=== Problem to work on ===
Out of the entries that follow, copy each line containing "nanobody".

=== Record set ===
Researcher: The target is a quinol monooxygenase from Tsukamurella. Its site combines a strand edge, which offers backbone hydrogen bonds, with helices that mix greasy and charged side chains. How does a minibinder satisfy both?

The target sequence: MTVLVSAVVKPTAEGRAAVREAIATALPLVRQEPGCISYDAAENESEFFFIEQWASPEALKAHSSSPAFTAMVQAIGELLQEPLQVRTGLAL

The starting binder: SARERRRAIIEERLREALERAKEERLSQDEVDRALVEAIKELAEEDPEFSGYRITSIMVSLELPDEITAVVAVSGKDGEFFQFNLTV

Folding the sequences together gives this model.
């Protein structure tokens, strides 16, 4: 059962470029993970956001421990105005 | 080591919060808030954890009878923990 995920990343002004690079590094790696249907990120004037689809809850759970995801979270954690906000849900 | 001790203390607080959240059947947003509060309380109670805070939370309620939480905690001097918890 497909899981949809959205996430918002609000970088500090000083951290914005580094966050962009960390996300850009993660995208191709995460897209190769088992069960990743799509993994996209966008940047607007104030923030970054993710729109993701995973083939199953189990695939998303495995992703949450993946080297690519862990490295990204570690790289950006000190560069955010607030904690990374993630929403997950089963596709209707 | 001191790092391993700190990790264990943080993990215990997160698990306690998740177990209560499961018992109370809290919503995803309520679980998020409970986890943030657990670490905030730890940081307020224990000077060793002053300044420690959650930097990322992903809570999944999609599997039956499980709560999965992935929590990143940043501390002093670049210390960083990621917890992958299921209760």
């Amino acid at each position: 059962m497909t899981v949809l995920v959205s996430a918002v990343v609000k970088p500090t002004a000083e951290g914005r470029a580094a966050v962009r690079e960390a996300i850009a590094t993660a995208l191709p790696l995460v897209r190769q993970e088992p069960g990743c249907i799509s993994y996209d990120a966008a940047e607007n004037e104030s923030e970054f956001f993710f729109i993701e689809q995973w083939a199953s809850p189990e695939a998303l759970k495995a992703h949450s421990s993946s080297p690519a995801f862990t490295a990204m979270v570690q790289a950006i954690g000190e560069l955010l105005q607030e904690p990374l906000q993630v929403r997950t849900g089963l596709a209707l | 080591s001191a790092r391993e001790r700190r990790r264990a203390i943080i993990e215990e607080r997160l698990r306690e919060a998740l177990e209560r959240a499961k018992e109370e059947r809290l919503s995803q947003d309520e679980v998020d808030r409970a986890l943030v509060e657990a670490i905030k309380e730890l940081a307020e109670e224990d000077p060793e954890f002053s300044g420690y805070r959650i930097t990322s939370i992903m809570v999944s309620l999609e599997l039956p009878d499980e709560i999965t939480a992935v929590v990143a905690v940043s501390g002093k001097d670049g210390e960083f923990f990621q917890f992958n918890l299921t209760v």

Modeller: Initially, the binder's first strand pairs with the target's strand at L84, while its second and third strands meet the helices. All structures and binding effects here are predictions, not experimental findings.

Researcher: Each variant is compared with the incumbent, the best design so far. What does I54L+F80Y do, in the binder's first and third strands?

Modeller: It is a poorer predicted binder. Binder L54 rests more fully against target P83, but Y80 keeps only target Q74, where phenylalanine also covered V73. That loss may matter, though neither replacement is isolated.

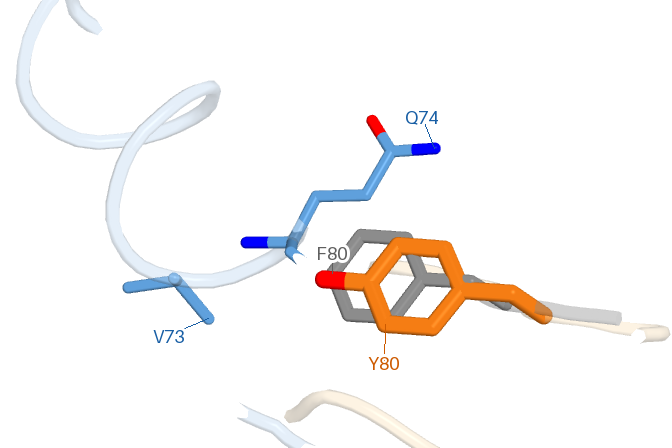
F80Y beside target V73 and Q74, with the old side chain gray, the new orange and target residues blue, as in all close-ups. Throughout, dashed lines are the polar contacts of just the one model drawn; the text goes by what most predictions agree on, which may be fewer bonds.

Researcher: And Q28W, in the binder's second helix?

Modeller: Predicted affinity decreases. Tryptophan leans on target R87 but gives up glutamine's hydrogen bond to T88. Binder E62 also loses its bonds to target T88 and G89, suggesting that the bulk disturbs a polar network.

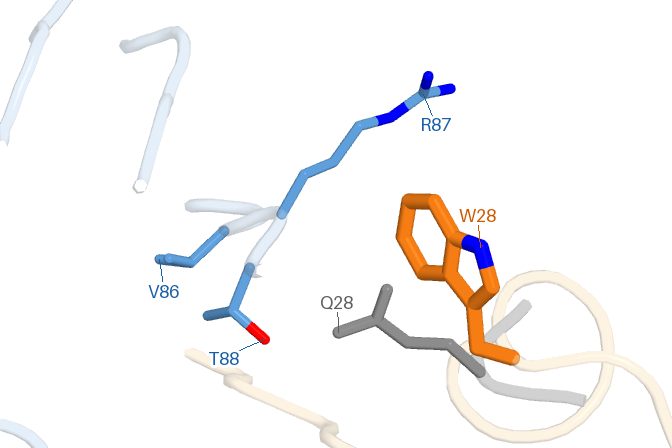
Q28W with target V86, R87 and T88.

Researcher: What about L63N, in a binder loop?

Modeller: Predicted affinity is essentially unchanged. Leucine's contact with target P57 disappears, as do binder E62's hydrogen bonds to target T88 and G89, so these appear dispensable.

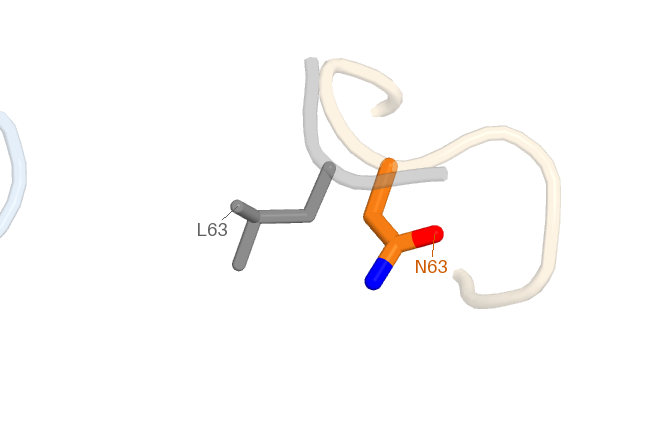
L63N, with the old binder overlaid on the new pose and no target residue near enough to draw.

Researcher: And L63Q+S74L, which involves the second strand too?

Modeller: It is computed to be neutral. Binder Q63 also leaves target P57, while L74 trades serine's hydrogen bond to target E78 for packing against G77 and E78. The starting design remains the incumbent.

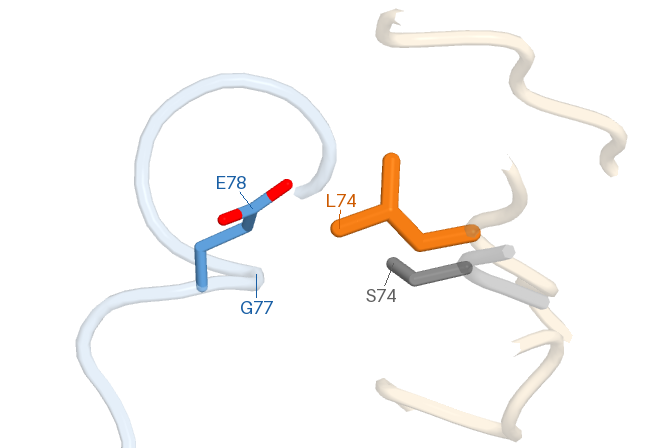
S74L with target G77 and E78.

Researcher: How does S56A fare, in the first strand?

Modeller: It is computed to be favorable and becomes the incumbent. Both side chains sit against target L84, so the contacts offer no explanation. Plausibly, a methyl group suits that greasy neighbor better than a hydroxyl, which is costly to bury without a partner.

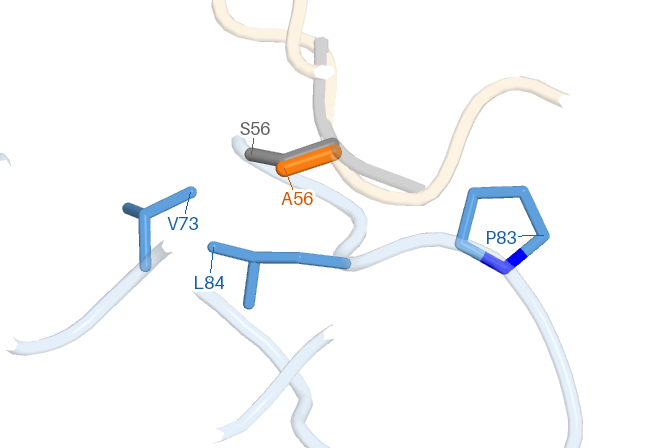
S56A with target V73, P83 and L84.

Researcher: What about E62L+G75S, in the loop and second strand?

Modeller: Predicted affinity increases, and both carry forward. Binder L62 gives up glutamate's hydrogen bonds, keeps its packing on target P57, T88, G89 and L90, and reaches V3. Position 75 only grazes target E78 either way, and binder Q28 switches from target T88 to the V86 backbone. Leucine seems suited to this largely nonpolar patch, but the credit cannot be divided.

...

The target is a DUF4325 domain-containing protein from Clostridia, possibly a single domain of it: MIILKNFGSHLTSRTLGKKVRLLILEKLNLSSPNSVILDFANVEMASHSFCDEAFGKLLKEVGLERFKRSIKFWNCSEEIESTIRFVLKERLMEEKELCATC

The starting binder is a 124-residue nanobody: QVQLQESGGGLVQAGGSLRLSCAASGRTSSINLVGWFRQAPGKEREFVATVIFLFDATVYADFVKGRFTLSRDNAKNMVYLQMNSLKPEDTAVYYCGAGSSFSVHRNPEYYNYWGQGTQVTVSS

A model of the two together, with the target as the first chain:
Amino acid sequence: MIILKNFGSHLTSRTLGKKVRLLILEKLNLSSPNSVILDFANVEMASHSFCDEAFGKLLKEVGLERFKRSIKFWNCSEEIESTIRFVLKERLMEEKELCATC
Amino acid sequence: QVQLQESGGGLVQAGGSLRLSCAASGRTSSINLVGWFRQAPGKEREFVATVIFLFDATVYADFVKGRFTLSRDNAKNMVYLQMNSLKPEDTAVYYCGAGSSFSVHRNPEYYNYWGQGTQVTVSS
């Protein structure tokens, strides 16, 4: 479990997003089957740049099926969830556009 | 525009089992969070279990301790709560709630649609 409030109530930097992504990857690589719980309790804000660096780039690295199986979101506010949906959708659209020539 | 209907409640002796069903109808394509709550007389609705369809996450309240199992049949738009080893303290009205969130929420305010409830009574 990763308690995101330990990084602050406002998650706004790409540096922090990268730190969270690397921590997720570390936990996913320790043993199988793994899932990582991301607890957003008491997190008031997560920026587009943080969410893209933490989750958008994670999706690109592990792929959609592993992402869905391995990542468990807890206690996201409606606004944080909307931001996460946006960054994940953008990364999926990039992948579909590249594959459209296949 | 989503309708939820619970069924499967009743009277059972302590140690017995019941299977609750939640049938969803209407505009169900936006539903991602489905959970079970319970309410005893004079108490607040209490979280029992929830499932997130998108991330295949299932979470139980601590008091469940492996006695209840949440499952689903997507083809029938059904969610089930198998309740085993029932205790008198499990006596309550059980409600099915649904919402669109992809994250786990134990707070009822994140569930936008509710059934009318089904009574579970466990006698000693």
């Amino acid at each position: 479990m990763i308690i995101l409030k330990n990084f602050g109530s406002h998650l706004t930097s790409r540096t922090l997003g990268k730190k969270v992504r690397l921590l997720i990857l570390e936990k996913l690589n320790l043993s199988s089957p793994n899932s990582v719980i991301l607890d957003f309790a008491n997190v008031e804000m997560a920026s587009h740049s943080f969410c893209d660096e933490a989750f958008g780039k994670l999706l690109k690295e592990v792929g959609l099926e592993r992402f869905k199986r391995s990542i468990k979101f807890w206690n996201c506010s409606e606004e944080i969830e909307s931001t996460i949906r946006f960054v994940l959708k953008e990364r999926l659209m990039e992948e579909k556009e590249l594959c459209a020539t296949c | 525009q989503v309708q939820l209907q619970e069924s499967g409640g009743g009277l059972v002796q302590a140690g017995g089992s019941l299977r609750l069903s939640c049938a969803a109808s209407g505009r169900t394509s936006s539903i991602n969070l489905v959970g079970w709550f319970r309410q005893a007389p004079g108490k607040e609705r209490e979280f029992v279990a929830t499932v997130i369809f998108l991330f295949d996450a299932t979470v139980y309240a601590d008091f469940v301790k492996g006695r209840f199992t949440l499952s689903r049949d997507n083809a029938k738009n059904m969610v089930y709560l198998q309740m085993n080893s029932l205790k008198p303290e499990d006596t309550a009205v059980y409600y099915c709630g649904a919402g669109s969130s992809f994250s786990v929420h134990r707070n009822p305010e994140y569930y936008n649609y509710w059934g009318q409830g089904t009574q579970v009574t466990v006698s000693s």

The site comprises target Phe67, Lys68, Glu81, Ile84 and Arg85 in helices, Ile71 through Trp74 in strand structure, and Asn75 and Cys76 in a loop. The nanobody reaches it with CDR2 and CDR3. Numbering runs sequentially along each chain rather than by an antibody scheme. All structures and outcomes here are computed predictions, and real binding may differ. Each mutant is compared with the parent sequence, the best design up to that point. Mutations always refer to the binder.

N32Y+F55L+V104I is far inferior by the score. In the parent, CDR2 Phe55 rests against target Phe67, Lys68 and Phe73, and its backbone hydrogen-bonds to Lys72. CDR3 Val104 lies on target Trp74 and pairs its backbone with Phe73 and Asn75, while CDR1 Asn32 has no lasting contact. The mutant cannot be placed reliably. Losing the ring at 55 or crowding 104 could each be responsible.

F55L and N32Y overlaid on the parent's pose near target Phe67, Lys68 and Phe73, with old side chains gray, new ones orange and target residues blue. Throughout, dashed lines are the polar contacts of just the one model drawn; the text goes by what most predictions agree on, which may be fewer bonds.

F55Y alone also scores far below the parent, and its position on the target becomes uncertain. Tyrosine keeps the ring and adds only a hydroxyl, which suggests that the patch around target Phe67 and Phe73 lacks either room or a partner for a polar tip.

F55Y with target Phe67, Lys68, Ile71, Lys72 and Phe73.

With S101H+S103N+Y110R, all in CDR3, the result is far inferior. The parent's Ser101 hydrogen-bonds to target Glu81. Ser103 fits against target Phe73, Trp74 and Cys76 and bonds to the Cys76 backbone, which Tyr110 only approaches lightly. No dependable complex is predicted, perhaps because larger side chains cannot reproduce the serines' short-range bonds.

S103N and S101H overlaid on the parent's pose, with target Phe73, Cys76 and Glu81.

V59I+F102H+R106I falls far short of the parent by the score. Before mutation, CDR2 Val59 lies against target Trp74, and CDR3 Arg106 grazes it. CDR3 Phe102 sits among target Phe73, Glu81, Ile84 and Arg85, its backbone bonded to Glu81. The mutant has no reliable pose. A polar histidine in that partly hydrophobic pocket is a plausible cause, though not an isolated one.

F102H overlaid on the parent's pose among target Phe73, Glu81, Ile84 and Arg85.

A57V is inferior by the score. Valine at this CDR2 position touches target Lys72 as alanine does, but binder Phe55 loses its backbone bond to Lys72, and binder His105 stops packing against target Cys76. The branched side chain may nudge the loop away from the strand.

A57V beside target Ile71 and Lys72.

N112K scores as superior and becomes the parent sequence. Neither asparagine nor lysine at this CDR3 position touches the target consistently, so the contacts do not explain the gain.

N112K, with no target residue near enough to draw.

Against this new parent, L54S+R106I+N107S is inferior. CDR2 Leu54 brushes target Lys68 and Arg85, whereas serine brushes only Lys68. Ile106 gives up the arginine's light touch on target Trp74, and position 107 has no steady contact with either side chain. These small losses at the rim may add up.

==

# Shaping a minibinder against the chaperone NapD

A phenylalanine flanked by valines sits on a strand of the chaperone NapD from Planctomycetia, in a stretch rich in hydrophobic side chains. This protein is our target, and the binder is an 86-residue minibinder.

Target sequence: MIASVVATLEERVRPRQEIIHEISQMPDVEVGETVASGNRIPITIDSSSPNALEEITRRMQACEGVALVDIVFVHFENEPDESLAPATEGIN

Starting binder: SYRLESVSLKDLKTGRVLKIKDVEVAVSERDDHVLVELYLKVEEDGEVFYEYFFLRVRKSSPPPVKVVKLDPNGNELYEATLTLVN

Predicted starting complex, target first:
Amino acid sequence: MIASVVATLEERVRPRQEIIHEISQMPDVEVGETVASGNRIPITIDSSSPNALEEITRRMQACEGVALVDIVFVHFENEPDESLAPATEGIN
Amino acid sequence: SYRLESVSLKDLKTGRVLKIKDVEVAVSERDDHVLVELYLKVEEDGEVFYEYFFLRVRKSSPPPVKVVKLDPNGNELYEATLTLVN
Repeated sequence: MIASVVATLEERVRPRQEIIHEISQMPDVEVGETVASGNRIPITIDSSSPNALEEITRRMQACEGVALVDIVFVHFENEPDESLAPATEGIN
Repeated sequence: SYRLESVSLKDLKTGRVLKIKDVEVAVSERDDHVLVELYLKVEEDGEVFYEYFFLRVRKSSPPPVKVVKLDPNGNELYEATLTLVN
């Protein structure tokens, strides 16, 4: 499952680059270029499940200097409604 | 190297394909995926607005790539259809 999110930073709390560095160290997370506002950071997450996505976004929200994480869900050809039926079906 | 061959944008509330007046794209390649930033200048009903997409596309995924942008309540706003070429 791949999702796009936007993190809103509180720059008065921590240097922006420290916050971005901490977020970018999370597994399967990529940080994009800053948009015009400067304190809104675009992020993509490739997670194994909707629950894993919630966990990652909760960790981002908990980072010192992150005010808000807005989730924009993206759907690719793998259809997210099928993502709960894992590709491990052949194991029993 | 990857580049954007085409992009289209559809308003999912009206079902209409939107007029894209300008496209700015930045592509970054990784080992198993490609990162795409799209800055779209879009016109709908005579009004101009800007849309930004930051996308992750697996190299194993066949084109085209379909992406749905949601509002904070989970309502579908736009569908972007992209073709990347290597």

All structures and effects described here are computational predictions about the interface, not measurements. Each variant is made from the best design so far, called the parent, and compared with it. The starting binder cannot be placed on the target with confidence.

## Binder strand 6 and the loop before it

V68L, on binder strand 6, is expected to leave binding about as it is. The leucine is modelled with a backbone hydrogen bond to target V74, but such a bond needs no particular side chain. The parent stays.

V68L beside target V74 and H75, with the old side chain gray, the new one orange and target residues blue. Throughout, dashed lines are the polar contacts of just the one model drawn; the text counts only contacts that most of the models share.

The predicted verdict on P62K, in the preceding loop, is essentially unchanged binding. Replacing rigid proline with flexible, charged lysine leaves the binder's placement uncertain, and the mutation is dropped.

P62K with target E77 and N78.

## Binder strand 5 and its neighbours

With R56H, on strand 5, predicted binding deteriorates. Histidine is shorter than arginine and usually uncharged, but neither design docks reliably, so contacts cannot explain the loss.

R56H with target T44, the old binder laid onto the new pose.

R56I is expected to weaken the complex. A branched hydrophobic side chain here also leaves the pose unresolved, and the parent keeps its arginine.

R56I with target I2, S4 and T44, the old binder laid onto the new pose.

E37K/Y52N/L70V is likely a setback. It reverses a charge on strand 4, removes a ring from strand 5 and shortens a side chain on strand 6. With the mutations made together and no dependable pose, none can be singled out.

=== Solution to this exercise ===
The starting binder is a 124-residue nanobody: QVQLQESGGGLVQAGGSLRLSCAASGRTSSINLVGWFRQAPGKEREFVATVIFLFDATVYADFVKGRFTLSRDNAKNMVYLQMNSLKPEDTAVYYCGAGSSFSVHRNPEYYNYWGQGTQVTVSS
The site comprises target Phe67, Lys68, Glu81, Ile84 and Arg85 in helices, Ile71 through Trp74 in strand structure, and Asn75 and Cys76 in a loop. The nanobody reaches it with CDR2 and CDR3. Numbering runs sequentially along each chain rather than by an antibody scheme. All structures and outcomes here are computed predictions, and real binding may differ. Each mutant is compared with the parent sequence, the best design up to that point. Mutations always refer to the binder.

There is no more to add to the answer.